Exercise input below:

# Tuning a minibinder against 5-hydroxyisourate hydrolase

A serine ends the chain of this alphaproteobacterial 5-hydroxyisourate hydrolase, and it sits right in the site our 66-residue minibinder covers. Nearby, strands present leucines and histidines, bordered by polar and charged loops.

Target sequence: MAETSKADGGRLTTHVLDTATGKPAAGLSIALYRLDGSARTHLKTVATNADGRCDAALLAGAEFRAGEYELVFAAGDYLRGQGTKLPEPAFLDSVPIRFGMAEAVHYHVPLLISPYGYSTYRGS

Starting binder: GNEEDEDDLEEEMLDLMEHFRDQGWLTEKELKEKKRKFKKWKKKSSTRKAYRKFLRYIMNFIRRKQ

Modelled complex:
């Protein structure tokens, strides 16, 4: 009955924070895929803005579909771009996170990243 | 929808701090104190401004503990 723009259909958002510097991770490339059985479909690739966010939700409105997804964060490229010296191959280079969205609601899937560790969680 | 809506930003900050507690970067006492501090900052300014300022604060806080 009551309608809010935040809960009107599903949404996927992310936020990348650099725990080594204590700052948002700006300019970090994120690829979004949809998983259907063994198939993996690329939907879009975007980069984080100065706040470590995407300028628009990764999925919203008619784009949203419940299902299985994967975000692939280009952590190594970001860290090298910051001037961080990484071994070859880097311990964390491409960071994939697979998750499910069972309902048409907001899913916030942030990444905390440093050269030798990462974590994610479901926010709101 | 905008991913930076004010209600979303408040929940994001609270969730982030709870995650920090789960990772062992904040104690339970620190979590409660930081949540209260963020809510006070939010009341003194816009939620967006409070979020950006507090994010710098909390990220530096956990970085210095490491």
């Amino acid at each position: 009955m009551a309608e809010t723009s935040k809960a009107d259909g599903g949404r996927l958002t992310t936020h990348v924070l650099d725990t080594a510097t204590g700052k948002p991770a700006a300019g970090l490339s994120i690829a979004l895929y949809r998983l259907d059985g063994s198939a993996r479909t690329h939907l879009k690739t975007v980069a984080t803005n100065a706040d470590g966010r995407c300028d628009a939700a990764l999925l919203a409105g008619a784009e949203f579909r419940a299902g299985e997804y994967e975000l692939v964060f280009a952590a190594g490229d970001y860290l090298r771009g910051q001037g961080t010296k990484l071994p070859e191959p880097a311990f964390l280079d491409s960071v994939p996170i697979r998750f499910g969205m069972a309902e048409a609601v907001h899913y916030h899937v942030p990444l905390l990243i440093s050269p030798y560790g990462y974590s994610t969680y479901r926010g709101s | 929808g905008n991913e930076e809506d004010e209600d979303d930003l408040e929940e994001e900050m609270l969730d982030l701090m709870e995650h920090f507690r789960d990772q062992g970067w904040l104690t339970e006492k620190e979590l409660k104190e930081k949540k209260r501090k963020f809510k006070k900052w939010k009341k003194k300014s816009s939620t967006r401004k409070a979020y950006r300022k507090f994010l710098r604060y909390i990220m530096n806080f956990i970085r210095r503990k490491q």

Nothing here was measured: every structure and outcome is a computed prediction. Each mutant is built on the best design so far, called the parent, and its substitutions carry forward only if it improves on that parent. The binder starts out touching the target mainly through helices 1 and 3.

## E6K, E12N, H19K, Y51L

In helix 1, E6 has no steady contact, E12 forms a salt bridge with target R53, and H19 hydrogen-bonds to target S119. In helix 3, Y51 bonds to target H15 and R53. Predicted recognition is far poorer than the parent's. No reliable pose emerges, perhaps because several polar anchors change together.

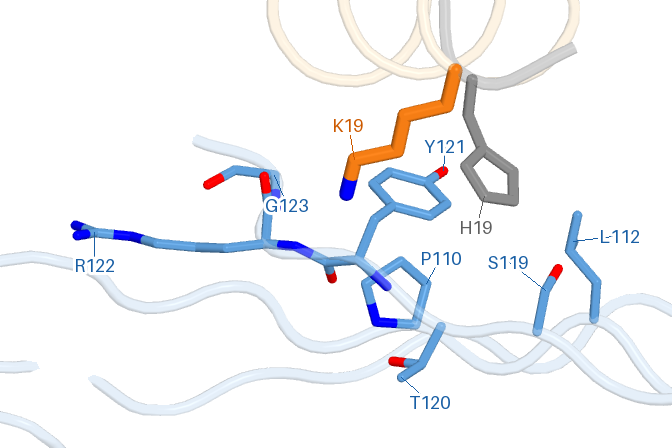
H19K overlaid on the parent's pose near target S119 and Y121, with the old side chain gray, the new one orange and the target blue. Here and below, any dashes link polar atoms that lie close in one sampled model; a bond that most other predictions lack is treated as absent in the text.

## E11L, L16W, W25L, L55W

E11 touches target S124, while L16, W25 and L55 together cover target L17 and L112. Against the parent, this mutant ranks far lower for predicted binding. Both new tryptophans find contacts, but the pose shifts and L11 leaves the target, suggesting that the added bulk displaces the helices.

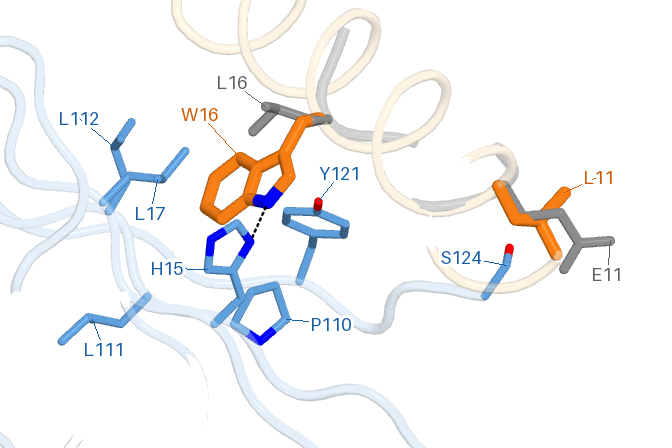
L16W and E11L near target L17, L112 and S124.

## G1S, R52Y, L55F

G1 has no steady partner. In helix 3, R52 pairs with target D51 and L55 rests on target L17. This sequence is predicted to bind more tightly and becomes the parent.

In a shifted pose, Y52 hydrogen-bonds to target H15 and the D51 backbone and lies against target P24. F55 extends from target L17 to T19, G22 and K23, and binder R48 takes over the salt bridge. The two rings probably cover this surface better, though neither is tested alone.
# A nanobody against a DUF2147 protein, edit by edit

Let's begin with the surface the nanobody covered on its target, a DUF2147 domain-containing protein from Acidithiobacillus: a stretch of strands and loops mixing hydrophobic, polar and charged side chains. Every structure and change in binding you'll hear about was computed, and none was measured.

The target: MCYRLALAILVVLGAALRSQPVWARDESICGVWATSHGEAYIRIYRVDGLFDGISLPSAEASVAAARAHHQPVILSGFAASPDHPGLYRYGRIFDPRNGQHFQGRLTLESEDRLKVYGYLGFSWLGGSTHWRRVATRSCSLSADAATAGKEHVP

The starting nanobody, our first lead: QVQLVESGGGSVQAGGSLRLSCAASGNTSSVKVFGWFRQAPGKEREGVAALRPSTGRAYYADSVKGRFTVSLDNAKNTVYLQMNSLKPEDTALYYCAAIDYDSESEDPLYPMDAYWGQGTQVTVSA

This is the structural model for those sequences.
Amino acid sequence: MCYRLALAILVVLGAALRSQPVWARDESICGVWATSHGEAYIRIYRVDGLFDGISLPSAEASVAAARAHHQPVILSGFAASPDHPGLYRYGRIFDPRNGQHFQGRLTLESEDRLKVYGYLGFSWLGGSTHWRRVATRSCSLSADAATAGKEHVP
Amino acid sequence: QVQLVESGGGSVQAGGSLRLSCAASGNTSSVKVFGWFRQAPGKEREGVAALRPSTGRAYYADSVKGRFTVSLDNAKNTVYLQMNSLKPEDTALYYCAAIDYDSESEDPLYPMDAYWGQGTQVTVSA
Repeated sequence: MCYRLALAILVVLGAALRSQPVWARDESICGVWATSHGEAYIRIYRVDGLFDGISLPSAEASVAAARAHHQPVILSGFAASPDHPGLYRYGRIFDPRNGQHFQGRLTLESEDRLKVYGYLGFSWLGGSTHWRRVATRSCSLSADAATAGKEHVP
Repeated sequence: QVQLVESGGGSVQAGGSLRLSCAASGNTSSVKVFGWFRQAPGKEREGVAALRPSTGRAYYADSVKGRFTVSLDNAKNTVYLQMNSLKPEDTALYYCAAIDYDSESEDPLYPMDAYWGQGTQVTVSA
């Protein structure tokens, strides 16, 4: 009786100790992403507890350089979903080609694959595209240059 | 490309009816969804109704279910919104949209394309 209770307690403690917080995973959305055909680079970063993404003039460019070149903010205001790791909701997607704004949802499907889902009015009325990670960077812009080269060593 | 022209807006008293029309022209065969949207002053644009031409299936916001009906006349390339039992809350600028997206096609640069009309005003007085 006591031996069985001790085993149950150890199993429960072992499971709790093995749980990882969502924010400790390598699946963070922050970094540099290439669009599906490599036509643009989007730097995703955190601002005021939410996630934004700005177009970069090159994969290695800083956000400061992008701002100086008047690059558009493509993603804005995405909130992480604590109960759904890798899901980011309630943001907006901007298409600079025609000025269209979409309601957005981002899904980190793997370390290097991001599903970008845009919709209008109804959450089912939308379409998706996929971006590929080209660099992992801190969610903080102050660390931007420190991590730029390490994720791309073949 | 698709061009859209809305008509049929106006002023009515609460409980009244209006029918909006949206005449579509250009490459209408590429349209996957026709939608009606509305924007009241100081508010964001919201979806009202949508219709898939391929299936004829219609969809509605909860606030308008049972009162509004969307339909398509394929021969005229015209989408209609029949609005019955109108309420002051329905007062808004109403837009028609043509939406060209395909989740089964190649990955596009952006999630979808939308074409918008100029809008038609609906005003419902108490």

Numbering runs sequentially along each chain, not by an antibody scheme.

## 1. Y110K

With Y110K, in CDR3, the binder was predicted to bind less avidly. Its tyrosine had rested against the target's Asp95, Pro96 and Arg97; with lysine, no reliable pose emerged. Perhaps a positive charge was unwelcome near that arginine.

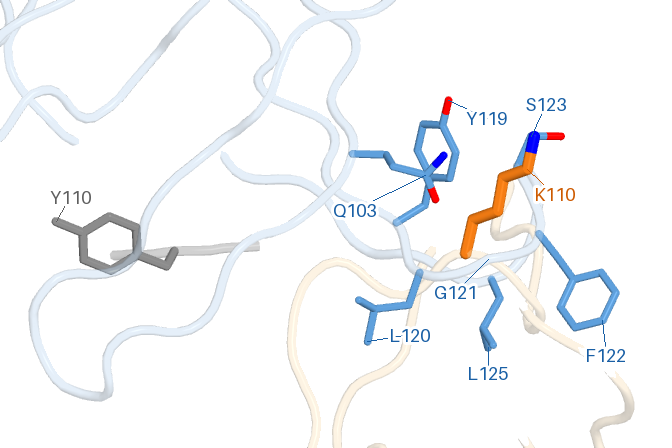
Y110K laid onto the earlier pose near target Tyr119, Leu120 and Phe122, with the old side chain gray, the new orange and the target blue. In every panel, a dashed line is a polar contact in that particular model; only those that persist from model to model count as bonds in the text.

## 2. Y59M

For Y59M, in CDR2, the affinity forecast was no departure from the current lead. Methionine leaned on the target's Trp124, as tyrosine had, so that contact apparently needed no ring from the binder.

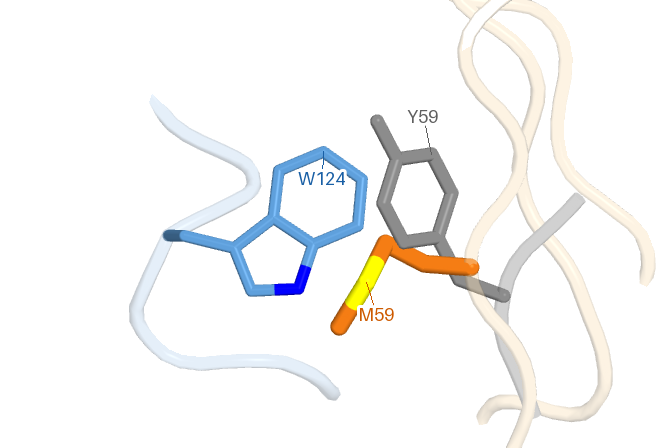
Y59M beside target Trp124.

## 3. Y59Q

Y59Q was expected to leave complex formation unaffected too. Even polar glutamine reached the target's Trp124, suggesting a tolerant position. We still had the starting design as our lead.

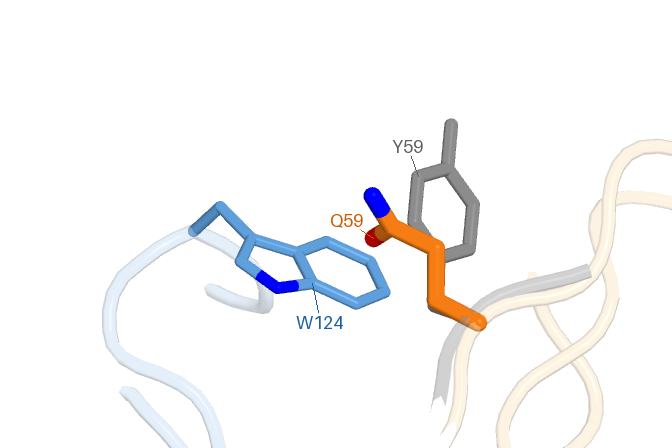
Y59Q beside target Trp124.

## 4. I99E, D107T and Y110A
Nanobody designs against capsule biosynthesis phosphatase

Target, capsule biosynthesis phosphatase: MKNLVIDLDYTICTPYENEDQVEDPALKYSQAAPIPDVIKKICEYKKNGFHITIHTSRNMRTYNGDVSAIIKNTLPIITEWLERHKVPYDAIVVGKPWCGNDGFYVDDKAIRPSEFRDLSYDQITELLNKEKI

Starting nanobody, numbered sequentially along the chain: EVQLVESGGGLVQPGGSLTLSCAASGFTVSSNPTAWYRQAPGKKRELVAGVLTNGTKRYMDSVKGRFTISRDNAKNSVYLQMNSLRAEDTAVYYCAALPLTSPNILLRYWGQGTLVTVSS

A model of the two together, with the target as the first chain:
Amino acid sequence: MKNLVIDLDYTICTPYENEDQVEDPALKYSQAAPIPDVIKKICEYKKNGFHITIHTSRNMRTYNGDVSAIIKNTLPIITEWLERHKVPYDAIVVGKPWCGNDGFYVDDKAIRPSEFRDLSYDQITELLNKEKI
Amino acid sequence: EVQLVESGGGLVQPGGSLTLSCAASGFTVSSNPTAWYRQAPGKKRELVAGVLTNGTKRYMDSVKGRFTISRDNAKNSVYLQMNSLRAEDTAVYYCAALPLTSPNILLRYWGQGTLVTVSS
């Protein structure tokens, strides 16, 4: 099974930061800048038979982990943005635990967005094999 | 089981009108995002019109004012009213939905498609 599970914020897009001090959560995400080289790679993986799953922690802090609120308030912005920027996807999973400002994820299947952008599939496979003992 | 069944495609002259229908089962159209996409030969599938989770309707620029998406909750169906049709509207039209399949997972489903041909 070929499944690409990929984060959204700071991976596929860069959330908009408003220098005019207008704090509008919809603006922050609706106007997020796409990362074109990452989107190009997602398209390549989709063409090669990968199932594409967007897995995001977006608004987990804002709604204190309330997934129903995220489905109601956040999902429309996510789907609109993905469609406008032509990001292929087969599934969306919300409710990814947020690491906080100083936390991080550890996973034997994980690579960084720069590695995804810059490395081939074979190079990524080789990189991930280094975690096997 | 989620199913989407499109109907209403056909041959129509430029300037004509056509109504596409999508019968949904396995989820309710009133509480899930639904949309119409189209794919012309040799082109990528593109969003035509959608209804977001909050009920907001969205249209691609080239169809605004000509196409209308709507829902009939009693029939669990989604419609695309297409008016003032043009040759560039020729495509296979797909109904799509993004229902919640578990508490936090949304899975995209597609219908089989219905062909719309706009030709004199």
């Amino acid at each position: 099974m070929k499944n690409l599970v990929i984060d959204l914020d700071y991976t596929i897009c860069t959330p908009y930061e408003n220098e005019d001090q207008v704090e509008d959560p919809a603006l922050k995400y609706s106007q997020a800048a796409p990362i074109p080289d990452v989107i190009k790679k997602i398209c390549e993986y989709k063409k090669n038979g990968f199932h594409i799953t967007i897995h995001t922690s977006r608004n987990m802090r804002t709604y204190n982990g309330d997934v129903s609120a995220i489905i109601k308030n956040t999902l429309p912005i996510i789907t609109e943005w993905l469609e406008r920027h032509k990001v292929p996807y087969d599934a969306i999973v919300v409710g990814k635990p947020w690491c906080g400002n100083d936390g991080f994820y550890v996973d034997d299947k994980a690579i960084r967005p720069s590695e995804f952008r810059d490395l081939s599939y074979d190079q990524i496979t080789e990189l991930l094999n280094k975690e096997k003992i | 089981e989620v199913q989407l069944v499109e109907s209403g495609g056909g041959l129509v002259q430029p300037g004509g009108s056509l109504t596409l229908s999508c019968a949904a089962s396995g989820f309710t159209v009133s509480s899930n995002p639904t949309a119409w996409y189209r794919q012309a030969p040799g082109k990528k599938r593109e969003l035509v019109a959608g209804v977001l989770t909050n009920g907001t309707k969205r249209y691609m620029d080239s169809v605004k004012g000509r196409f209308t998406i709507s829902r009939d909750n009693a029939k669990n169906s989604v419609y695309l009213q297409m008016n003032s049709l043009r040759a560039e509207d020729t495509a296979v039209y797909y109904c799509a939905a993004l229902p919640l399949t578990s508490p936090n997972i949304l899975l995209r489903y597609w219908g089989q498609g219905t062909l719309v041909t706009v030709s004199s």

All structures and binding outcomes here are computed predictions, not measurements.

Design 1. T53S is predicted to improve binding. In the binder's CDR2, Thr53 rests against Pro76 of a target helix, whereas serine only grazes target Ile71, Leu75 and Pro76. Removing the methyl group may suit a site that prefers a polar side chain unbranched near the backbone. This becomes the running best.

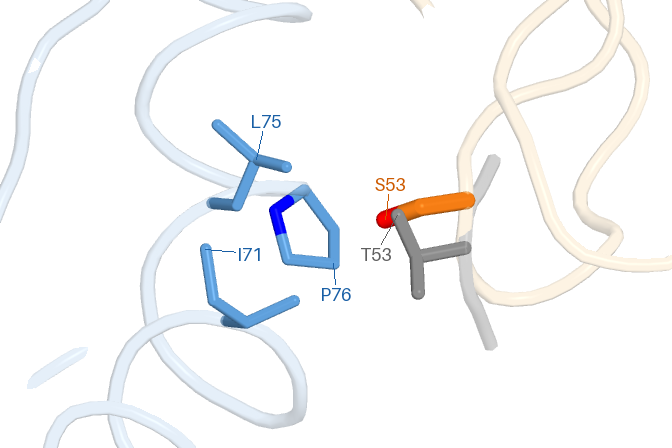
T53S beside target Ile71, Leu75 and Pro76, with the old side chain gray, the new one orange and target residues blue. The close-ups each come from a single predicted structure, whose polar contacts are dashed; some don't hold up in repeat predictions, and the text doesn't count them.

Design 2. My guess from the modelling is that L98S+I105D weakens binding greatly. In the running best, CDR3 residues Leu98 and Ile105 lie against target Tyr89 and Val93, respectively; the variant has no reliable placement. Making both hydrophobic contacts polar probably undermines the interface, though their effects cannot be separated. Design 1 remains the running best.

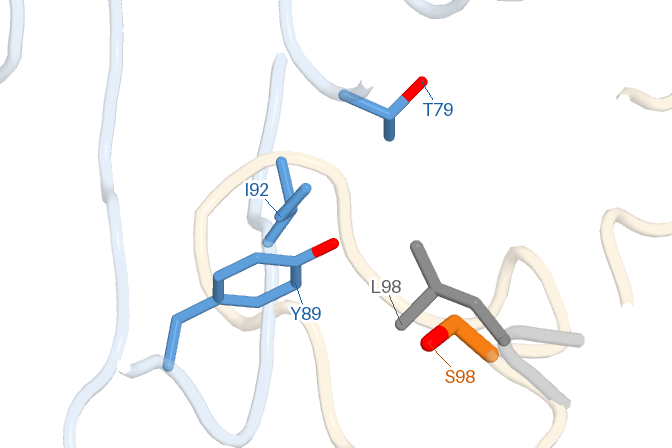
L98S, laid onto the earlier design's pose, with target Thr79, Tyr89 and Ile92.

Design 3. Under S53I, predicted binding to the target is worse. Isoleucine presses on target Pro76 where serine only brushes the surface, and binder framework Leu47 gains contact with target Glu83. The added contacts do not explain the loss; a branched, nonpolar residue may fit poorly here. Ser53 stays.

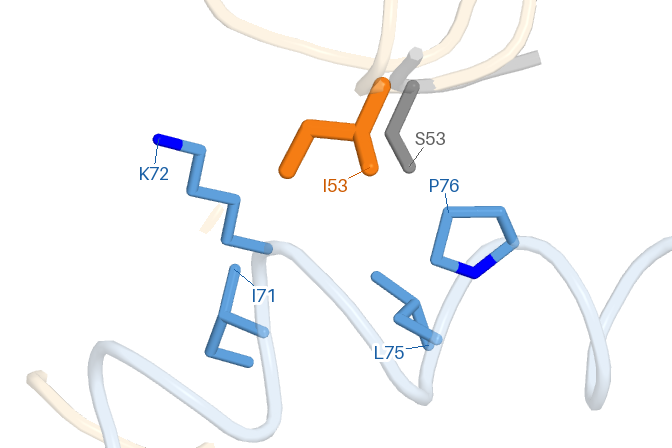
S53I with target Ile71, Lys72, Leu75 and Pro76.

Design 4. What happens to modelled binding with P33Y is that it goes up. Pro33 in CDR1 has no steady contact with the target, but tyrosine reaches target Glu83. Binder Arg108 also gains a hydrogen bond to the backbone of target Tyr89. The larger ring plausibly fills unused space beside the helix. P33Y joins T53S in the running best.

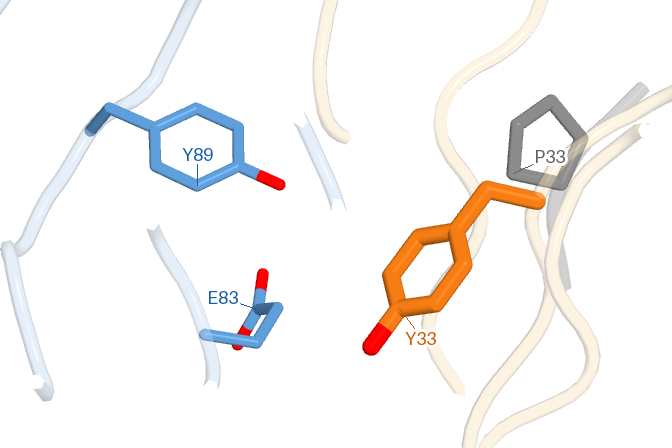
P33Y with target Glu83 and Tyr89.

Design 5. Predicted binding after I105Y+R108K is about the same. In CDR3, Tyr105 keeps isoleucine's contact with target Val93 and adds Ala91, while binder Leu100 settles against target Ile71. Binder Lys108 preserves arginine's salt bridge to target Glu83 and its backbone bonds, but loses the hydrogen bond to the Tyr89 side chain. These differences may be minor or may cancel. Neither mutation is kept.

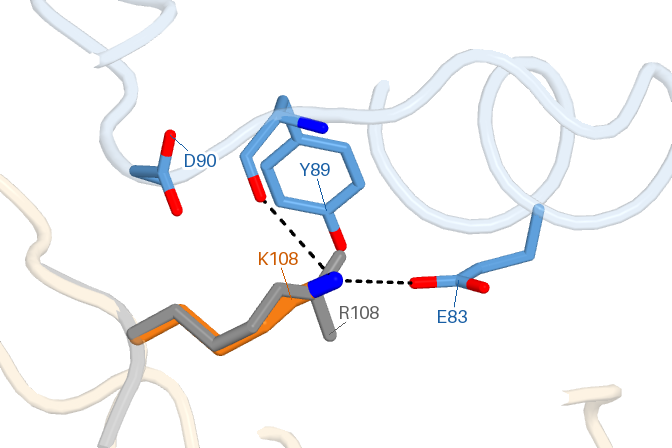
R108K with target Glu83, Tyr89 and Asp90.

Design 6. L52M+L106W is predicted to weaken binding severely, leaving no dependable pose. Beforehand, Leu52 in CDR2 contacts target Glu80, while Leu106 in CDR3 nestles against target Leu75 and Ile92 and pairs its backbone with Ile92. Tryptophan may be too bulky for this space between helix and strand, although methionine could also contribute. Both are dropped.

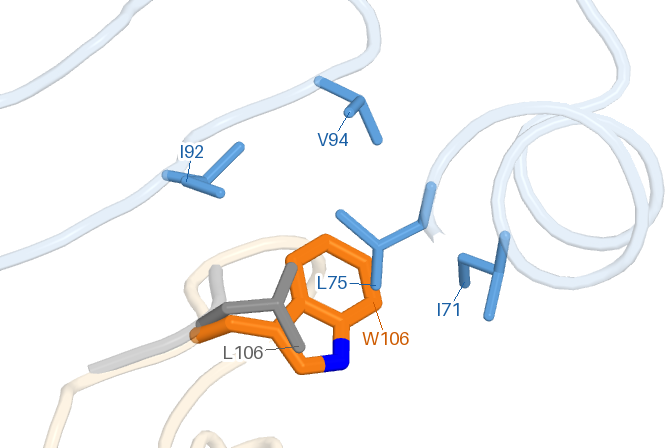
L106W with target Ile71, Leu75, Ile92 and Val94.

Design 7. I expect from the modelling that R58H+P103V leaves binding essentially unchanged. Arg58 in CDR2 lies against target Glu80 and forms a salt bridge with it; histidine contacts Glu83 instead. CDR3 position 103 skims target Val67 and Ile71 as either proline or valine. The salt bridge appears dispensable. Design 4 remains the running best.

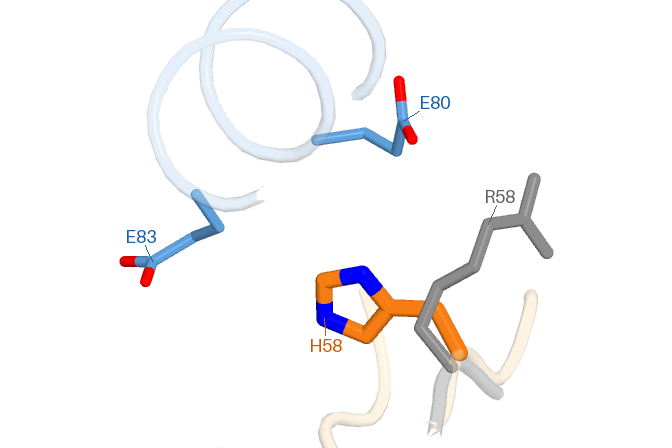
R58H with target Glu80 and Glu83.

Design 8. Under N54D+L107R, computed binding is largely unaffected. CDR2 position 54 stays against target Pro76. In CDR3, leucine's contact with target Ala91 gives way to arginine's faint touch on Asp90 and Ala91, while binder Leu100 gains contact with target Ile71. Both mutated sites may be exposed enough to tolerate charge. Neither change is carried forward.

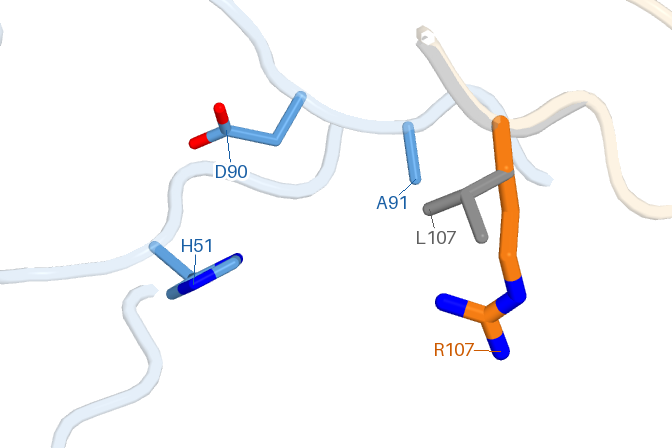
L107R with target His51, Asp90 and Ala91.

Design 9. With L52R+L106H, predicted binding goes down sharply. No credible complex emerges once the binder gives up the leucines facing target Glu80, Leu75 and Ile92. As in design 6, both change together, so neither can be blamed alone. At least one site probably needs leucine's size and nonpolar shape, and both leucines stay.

End of Exercise input.

#### [Work order]
Scan the records above for the string "residues", then select every line that holds it.

#### [Written response]
T53S beside target Ile71, Leu75 and Pro76, with the old side chain gray, the new one orange and target residues blue. The close-ups each come from a single predicted structure, whose polar contacts are dashed; some don't hold up in repeat predictions, and the text doesn't count them.
Design 2. My guess from the modelling is that L98S+I105D weakens binding greatly. In the running best, CDR3 residues Leu98 and Ile105 lie against target Tyr89 and Val93, respectively; the variant has no reliable placement. Making both hydrophobic contacts polar probably undermines the interface, though their effects cannot be separated. Design 1 remains the running best.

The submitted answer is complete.